在告诉了柳残月、杨晓风楚天阔已醒来之后,永秋一个人偷偷的离开了客栈,他决定自己去找寒秋。他回到了前日寒秋被劫的地方。
楚天阔的话没在永秋心中掀起任何波澜,反而让他徒增困扰。想想自己也要对女人说这样的话,心里不禁泛起阵阵寒意,或者该说他无法想象在自己的生活中加一个除了寒秋之外的女人的身影。或许在他心中,寒秋就是最完美的女性象征,世上再不会有另一个让永秋如此喜爱、尊敬的女性了。恋姐情节又犯了,嘴角扯开一个无奈的笑容,永秋从腰间抽出一根玉笛,这支玉笛如不细看就会让人误以为这是一支竹棍。永秋将玉笛横在嘴边,轻轻吹着,玉笛里传出的不是美妙动听的音乐,而是刺耳的尖响。当响声停止,一阵芳香从荒原的西面扑面而来。其实永秋为了以防寒秋遭劫,而在她身上暗中放了特殊的香料。这种香料一旦撒在人的身上,只要人经过的地方都会留有特殊的清香,只有这支玉笛能引出这种清香。

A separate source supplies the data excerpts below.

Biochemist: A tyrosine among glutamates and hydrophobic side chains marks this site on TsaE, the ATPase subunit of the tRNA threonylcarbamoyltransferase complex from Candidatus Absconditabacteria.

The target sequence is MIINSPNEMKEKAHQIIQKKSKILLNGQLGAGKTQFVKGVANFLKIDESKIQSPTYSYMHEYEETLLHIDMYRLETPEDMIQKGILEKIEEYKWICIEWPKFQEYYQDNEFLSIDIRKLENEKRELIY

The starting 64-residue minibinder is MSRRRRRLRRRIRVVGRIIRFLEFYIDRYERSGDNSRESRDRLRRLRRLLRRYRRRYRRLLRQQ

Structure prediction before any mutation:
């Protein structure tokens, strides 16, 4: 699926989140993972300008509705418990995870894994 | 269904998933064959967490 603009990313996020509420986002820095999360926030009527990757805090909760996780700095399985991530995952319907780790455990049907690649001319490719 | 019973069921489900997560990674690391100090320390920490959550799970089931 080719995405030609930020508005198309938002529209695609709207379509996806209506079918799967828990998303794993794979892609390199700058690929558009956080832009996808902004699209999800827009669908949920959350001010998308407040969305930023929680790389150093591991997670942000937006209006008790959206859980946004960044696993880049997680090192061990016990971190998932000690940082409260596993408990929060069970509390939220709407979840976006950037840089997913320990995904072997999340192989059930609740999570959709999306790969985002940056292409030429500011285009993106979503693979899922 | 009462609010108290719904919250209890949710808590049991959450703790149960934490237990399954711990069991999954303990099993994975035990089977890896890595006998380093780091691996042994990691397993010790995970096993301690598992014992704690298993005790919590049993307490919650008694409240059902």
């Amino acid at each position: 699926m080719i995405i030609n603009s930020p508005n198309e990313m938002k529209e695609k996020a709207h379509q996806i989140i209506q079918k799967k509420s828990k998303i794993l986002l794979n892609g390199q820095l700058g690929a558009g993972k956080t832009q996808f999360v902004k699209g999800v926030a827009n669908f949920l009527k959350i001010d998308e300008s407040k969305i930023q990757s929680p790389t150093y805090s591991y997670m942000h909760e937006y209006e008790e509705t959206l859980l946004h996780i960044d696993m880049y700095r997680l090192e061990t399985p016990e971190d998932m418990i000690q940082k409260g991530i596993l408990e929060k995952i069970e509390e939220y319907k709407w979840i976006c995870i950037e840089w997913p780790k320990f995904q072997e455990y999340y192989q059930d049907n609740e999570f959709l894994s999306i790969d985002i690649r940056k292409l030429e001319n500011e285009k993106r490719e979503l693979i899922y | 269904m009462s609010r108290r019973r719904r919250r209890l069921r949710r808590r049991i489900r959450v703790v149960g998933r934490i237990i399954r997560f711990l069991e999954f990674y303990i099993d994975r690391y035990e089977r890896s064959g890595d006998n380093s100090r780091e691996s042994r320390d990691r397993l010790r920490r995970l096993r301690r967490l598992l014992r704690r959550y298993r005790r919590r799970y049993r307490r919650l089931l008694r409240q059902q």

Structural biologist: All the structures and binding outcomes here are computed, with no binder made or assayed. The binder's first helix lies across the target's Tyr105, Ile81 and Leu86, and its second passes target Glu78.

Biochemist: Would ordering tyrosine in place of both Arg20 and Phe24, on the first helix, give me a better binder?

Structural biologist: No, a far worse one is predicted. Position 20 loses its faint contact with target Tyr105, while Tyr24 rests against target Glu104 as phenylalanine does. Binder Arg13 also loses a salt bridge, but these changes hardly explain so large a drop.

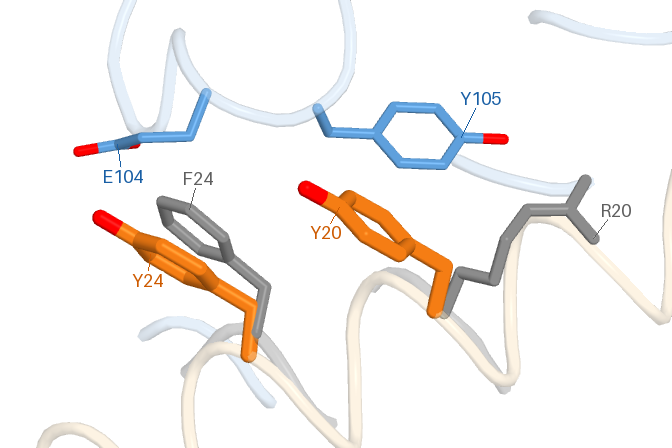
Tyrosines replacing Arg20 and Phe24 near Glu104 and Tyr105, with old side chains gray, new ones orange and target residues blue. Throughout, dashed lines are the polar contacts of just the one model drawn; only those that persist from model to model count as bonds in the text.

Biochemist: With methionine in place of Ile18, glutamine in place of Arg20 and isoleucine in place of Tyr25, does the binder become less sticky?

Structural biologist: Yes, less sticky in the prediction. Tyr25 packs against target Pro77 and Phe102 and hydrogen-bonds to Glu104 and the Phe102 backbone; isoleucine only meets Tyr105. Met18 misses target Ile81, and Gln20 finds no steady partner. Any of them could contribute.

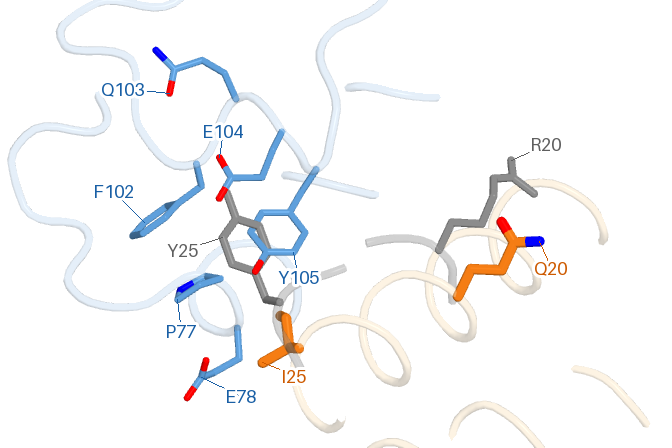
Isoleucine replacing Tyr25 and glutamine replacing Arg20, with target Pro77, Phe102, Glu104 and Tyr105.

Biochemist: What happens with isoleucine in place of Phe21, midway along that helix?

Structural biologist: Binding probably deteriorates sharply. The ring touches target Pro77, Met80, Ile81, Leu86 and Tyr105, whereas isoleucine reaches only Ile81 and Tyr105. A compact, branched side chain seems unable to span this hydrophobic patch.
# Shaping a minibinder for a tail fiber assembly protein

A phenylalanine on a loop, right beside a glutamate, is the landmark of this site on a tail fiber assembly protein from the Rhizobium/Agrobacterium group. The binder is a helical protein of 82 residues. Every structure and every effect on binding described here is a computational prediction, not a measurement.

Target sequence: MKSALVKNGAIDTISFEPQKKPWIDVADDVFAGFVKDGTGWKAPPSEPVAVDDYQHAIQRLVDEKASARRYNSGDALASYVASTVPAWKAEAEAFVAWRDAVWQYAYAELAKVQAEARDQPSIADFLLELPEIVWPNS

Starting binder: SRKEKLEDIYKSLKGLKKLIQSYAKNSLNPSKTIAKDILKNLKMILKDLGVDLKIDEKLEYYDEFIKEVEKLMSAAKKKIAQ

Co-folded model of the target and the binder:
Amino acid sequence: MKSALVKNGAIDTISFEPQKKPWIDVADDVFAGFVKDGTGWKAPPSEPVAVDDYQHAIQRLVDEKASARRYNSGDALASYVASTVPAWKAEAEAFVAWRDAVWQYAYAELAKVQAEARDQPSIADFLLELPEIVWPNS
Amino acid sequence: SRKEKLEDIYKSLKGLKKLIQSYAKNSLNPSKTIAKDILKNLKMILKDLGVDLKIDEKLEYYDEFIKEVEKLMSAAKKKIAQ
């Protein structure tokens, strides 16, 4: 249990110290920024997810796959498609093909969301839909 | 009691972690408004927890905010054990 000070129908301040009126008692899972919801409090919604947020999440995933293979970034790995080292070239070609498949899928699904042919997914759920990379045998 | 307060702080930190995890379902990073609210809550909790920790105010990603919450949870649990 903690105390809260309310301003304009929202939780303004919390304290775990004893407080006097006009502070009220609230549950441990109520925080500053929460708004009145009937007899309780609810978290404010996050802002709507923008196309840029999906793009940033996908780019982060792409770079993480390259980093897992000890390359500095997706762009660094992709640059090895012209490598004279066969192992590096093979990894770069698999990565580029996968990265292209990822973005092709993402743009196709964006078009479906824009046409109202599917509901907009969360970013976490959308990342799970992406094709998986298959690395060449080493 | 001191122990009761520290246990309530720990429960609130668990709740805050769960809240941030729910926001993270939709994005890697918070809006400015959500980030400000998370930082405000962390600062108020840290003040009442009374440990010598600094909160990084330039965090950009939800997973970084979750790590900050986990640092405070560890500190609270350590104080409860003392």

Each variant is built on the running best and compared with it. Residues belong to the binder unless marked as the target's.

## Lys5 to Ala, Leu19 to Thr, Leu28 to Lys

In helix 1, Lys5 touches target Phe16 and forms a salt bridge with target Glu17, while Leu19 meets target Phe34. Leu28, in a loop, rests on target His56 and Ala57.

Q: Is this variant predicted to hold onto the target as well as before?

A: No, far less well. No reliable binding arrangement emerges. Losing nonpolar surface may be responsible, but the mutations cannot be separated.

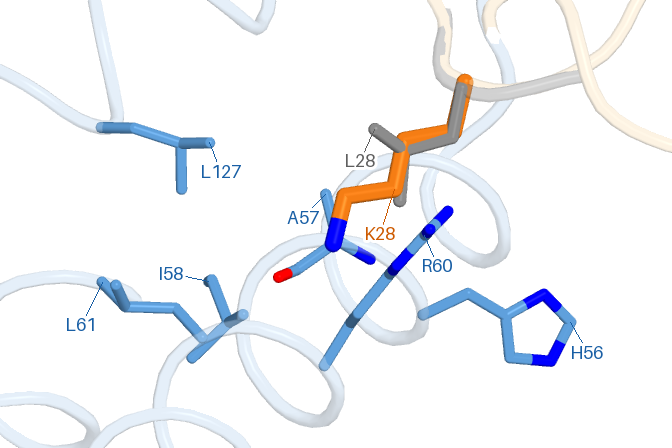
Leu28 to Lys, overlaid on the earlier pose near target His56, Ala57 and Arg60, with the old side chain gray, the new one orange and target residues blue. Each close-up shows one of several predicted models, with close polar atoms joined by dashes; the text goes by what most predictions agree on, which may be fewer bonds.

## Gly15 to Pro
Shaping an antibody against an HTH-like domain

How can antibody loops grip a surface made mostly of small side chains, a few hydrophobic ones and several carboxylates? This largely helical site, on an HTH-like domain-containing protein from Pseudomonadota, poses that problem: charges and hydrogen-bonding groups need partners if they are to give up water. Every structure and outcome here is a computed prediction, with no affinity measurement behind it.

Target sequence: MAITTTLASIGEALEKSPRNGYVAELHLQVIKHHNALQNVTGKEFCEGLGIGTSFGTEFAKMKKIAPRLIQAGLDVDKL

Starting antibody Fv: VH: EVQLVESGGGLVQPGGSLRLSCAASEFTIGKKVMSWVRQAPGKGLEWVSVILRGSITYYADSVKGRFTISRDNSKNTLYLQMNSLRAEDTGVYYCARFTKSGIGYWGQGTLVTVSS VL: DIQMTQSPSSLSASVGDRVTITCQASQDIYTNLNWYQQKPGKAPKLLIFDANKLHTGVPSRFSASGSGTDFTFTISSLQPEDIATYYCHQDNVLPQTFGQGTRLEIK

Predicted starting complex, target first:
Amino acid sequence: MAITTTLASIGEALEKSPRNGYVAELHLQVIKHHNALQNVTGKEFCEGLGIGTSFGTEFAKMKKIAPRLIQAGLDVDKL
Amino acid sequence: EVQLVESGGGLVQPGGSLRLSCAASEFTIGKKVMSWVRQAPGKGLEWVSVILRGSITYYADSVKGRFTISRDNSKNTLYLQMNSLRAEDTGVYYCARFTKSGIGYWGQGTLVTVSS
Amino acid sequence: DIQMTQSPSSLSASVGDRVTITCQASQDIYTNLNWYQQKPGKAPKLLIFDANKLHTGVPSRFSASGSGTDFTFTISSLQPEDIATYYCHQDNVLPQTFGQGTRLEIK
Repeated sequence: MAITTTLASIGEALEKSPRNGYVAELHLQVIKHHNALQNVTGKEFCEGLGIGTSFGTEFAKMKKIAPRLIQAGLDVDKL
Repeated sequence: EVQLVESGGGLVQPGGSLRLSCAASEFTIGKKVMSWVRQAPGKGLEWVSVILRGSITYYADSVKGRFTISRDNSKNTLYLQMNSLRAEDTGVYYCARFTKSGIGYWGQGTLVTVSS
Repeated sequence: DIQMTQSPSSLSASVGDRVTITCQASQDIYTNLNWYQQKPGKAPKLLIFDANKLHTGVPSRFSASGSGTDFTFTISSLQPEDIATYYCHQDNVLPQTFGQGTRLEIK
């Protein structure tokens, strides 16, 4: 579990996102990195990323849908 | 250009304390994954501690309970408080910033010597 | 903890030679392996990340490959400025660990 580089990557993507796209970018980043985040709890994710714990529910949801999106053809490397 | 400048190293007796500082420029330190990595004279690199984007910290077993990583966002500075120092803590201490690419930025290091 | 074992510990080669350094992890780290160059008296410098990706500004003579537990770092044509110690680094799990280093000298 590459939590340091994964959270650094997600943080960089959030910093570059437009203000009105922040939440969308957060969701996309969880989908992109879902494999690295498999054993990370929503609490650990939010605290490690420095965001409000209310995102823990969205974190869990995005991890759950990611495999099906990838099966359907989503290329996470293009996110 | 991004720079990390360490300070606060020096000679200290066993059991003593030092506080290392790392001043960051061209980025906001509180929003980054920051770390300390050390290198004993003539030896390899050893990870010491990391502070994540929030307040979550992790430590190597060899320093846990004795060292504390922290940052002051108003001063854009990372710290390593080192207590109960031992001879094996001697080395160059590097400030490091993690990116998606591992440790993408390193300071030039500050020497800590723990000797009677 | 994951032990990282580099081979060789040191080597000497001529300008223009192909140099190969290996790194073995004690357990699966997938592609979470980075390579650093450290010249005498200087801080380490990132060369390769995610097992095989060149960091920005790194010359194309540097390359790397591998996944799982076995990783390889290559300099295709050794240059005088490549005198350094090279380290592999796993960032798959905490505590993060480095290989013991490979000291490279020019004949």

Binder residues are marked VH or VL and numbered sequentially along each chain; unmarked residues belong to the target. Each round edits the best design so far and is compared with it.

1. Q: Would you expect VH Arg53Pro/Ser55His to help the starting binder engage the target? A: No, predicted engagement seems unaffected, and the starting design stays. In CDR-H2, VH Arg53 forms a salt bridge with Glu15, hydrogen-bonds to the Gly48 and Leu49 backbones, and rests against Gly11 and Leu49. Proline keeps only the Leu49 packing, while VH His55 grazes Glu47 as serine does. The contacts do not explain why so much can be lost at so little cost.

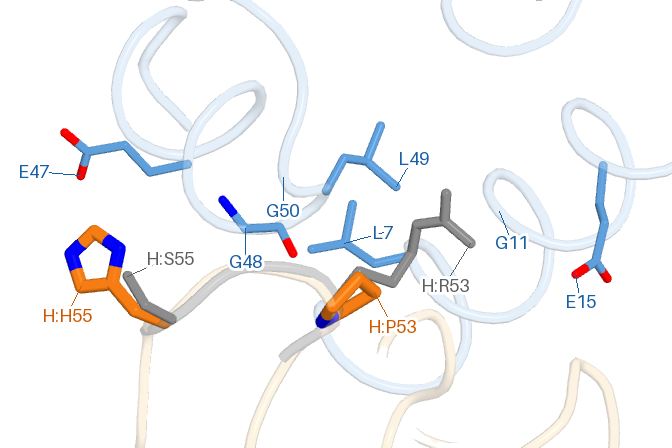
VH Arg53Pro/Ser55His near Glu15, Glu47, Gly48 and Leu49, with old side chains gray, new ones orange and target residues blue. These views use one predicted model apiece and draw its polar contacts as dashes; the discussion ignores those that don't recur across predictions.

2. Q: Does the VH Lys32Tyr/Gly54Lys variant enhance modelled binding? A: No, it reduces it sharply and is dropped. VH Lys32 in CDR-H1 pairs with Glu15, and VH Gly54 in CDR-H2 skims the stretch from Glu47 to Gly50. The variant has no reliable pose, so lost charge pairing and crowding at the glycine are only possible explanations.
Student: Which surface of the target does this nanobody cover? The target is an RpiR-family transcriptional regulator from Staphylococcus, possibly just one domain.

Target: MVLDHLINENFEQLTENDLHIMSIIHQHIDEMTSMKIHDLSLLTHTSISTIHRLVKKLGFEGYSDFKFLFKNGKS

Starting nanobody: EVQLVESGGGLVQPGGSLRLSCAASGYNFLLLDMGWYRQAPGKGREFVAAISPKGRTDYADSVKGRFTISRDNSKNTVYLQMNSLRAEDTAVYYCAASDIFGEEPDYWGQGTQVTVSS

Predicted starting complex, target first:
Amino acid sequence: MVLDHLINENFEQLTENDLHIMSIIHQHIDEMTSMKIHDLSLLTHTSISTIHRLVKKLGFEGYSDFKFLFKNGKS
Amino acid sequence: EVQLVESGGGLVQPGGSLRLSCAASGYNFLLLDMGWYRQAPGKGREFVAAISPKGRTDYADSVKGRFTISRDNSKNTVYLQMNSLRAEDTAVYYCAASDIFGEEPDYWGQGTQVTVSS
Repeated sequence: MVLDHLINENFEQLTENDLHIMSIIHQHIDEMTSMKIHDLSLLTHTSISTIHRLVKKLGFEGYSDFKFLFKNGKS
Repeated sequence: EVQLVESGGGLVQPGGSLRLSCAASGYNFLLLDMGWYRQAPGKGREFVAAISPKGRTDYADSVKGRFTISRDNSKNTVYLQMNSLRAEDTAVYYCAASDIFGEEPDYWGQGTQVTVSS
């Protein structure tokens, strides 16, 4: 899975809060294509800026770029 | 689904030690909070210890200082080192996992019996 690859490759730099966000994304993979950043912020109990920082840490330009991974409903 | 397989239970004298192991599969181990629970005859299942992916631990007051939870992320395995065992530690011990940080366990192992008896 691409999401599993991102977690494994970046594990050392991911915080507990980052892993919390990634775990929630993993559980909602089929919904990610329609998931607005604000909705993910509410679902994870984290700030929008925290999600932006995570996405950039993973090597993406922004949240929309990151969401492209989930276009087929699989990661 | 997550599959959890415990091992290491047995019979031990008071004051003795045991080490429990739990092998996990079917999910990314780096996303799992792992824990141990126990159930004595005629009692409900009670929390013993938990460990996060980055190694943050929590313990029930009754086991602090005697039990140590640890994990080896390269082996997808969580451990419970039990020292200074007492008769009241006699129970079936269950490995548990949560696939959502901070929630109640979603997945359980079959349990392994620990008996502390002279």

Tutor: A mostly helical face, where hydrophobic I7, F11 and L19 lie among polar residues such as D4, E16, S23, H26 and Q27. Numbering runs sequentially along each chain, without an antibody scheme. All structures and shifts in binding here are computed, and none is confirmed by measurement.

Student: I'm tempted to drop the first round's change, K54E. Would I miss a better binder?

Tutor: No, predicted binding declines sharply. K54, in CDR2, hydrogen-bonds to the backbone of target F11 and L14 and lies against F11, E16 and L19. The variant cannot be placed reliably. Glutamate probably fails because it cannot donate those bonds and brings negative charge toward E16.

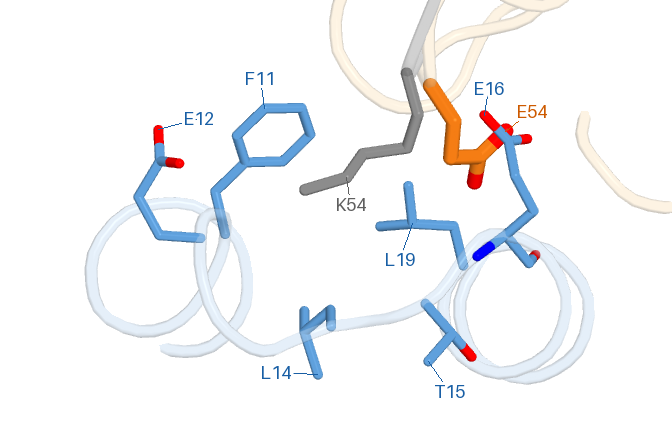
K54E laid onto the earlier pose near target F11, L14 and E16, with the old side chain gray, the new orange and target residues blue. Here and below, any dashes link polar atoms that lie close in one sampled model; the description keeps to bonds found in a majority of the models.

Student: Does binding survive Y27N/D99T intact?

凭着这股清香,不出二日永秋就找到了那伙贼人,他们一直让寒秋坐在轿子里,寒秋还平安无恙,永秋也稍稍放心些了。贼人们一直往西北方向走,似乎在赶路。一路上愈走愈荒凉,到处似乎都是黄土和在瑟瑟秋风中颤抖的秋草,一切都了无生机。好不容易眼前出现了一家小客栈,这伙贼人便进去留宿。因为是傍晚,夕阳残照还未退,仍不宜行事,救寒秋自然要半夜才好。
夜的降临总是无声。
今夜月也敛起了她清柔的冷辉,黑暗的荒原上肆虐的只有寒涩的秋风,回荡的只有野狼嚎唳。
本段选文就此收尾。